A todo esto hay que añadir lo que numerosas ONG y no pocos profesionales y expertos ya vienen diciendo y repitiendo:

- Es un ataque a un derecho humano básico, el de la salud, en un país que se llama a sí mismo democrático y desarrollado. Y "europeo", además.

- ¿Se pretende obligar a que los profesionales de los centros de salud, hospitales, etc. echen a la calle a estas personas aunque acudan muy enfermas...?

- Puede conllevar más problemas de salud para el resto de la población en el caso de patologías contagiosas -que son muchas, desde un simple catarro- no atendidas. Y si eso ocurriera y se supiera, la alarma social podría provocar fracturas en la convivencia pacífica que tenemos ahora.

- Como se dice que las "urgencias" sí serán atendidas, lo que van a conseguir es saturar más aún estos servicios ya de por sí habitualmente saturados, con el consiguiente enfado tanto de los ciudadanos como de los profesionales.

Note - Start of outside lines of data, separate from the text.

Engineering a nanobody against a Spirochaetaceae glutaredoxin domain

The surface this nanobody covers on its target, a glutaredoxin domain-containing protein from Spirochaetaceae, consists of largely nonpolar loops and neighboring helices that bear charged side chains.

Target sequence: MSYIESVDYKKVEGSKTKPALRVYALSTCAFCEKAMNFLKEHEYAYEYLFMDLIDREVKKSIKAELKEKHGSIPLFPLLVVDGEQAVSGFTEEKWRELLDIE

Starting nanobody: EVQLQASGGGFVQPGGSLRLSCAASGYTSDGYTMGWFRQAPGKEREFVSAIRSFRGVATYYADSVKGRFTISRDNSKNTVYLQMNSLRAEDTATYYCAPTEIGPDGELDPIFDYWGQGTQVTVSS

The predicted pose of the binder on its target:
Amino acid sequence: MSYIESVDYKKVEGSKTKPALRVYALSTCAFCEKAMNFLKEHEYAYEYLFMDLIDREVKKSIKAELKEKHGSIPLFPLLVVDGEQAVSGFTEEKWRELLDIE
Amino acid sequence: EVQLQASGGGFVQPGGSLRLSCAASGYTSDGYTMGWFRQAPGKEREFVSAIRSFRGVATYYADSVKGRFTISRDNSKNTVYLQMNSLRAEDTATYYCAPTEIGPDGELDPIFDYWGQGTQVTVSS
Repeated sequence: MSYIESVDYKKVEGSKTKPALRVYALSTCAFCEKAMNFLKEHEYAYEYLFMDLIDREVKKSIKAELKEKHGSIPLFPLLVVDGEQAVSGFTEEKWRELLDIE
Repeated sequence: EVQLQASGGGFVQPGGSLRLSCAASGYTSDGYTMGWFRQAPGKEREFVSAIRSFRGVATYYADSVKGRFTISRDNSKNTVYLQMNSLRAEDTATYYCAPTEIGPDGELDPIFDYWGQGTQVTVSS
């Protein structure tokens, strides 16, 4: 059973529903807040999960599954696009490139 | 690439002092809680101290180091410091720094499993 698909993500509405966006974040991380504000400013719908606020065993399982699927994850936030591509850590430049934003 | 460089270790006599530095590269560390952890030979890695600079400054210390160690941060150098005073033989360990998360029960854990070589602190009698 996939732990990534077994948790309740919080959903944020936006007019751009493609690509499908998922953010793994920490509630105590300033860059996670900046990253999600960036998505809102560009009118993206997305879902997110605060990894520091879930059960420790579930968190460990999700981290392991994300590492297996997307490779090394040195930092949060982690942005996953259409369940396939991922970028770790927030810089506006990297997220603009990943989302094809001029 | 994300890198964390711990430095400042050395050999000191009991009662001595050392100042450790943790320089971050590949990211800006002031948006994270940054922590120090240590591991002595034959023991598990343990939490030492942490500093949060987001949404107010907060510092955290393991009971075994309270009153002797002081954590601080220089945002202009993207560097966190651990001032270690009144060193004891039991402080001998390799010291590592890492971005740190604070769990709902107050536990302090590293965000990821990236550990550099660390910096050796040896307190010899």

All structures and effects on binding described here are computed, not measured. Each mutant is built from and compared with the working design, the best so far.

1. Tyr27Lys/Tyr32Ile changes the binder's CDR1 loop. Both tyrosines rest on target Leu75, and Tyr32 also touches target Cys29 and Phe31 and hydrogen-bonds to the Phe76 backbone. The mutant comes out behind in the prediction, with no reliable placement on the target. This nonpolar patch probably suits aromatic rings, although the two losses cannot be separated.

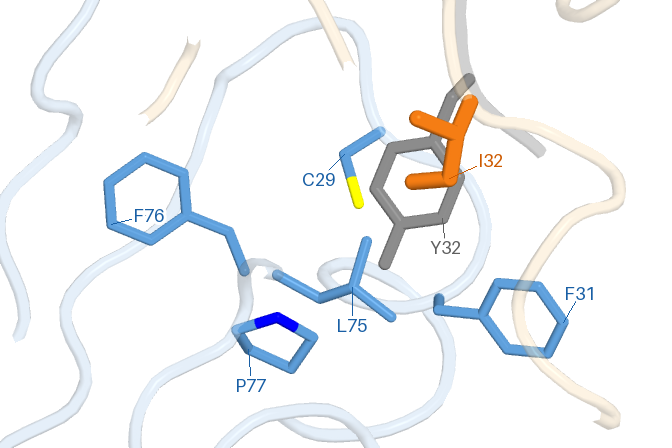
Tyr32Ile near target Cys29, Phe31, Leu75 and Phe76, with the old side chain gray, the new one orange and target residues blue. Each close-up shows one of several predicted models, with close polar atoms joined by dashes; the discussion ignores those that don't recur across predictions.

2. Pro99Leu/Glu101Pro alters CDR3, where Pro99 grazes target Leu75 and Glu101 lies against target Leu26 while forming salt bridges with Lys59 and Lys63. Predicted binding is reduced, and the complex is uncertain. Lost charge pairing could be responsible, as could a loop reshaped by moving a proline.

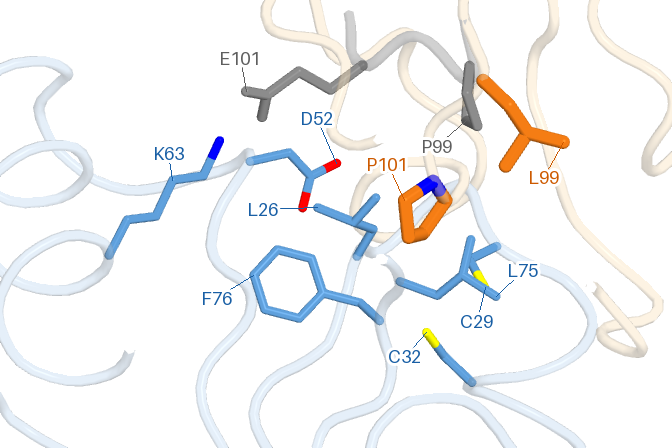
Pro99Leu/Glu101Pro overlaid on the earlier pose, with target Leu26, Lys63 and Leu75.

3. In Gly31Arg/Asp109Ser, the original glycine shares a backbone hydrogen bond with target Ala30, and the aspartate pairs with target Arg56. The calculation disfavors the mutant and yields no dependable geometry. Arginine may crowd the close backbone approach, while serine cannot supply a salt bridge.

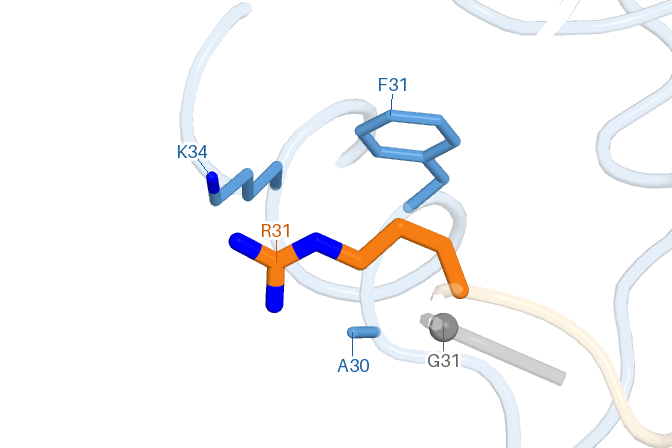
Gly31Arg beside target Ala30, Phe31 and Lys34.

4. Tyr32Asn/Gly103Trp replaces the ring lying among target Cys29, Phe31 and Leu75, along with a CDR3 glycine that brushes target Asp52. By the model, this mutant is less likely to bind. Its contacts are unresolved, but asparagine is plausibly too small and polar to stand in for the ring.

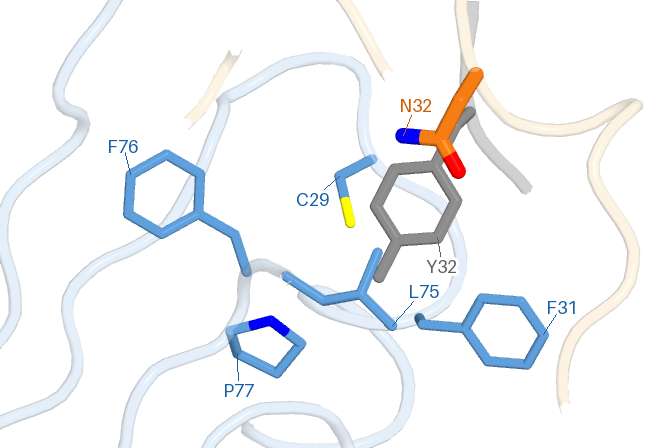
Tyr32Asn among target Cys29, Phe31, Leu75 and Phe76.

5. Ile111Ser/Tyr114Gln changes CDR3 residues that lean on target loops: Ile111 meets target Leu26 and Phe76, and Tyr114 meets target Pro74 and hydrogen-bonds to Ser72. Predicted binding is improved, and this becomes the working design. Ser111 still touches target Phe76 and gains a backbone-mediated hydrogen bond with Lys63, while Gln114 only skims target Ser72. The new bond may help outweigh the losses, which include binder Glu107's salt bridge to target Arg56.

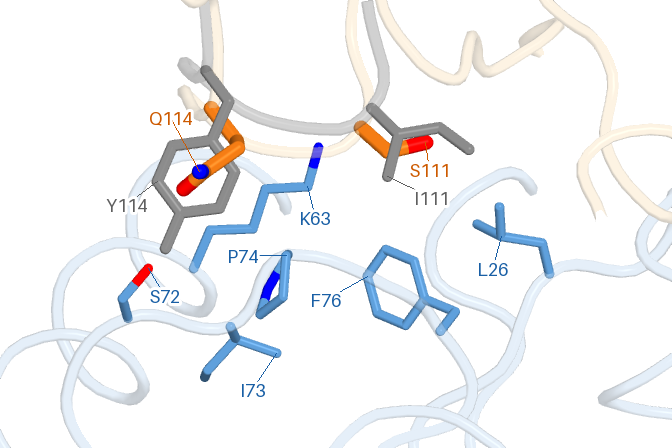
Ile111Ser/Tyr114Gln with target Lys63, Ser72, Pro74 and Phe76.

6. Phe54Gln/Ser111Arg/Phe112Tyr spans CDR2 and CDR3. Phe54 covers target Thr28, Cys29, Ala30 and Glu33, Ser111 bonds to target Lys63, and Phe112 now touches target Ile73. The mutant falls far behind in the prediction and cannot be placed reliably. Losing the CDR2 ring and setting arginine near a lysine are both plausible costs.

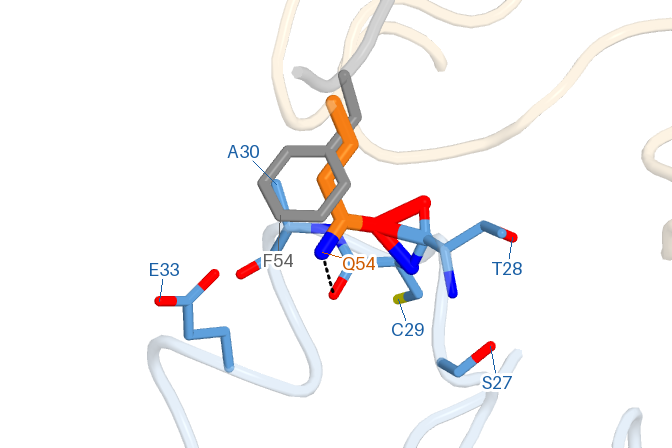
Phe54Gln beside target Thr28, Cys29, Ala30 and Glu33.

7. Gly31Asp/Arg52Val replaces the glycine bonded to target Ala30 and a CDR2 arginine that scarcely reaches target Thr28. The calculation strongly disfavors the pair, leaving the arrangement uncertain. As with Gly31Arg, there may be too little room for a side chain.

- Sí se atenderá a las embarazadas y los menores de edad. Pues menos mal, sólo faltaba. Pero resulta que los menores conviven con los adultos y las patologías se contagian o se pueden contagiar en ambos sentidos...

- Pasar o dejar la "pelota" a las ONG o a las propias comunidades autónomas tampoco es justo. Entre otras cosas, porque también a todas ellas las están afectando los recortes, la crisis, los menores ingresos...

En definitiva, hay "recortes" especialmente sangrantes y a todas luces injustificables. Y éste, es, en  mi opinión, uno de ellos.

Al final, además, parece que todo va a depender de lo que decida cada comunidad autónoma: unas se han plantado y dicen que van a atender a todos; otras, que darán subvenciones a los afectados para pagar pólizas sanitarias; otras, que a atenderán a todos los empadronados a partir de tres meses... Vamos, que otra vez las diferencias en función de donde se resida. 

De todas maneras, todo esto, en el fondo, a mí personalmente me da igual. La salud es un derecho humano, y punto. Aquí o en la otra punta del mundo. Y nuestra responsabilidad, la de todos, es que se cumpla.